God the paranoia on this site is thick. It increases the value of Hyper-V to Microsoft clients, as their Linux virtual machines will run more efficiently in it. That's it. That's all. Relax. Breathe into a paper bag for a few minutes until you're under control again. The sky is not falling. Dogs and cats are not sleeping together.
Comment of the year
You are really funny! Actually, I'm the head of Open Source and Linux Strategy for Microsoft Corporation. I'm from Oakland, California.
Sam
sramji@microsoft.com
Sam, I mean this sincerely:
Microsoft has a long, long history of letting its mid-level managers and employees believe one thing, when the top managers intend something else, something very unfriendly and sneaky.
For example, Microsoft employees believed that they would be allowed to finish their work. But, in spite of strong opposition inside Microsoft, Windows Vista was released.
Other products released before they were finished:
Windows XP (Okay after SP2, a lot of grief before)
Windows ME
DOS 3.0
Since Microsoft has acted against the best interests of its customers in many ways in the past, people think that will happen this time.

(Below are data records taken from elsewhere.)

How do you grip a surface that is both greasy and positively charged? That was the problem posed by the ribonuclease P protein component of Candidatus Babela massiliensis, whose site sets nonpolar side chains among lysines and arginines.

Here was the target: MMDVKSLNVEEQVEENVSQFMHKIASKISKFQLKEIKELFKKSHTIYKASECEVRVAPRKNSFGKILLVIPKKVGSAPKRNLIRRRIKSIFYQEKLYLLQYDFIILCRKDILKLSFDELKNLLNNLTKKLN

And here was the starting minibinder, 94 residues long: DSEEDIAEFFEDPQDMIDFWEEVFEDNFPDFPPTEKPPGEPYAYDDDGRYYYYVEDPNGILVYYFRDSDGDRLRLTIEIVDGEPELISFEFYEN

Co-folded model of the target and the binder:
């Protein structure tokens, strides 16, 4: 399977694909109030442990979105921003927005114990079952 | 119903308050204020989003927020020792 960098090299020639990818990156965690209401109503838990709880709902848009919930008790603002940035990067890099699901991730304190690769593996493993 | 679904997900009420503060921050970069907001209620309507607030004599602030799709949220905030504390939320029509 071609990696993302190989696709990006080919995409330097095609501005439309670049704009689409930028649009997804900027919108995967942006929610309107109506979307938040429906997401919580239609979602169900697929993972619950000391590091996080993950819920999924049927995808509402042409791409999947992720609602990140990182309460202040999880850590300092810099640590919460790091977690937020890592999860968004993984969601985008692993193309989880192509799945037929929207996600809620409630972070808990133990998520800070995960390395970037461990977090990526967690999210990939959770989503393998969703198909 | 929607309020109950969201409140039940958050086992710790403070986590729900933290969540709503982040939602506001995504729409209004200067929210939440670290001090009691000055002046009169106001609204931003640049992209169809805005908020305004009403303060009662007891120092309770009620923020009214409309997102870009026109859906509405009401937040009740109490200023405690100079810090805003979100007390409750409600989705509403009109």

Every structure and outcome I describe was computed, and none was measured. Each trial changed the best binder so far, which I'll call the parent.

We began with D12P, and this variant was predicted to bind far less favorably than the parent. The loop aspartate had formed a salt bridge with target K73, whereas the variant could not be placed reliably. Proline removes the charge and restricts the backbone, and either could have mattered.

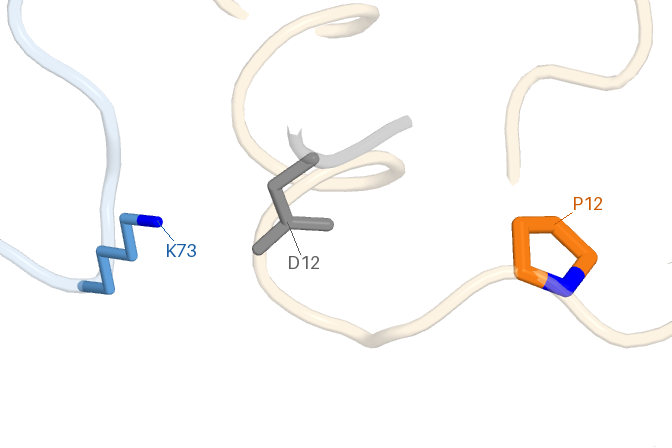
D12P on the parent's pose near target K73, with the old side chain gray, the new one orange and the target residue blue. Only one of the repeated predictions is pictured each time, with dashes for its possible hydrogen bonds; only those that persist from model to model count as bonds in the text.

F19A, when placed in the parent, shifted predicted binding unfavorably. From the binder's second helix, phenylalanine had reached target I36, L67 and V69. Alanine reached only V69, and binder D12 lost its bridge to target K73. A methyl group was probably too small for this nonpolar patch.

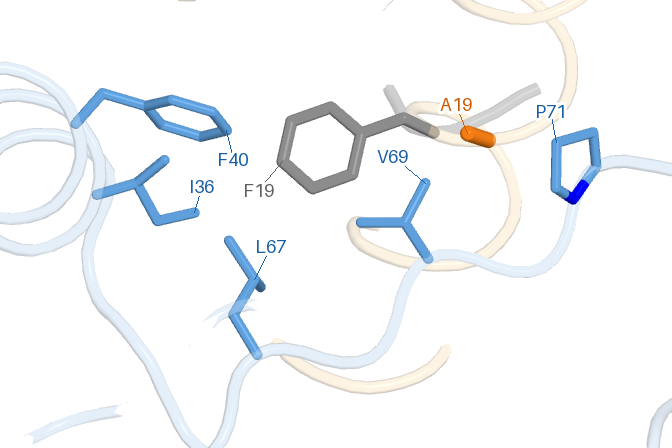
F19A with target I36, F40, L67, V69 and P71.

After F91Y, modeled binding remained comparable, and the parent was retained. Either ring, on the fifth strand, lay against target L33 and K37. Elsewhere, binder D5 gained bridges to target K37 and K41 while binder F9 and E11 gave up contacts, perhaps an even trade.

I listened to this interview of you: Sam Ramji of Microsoft Tells all. It's obvious that you are intelligent and well-meaning. I would tend to trust anything you say if you have control over it. However, I think it is likely that you have no control. I'm guessing that it is likely that some vicious Microsoft top manager has some plan to cause trouble.
Why do I think that? Because sneaky behavior by Microsoft has cost me tens of thousands of dollars over the years.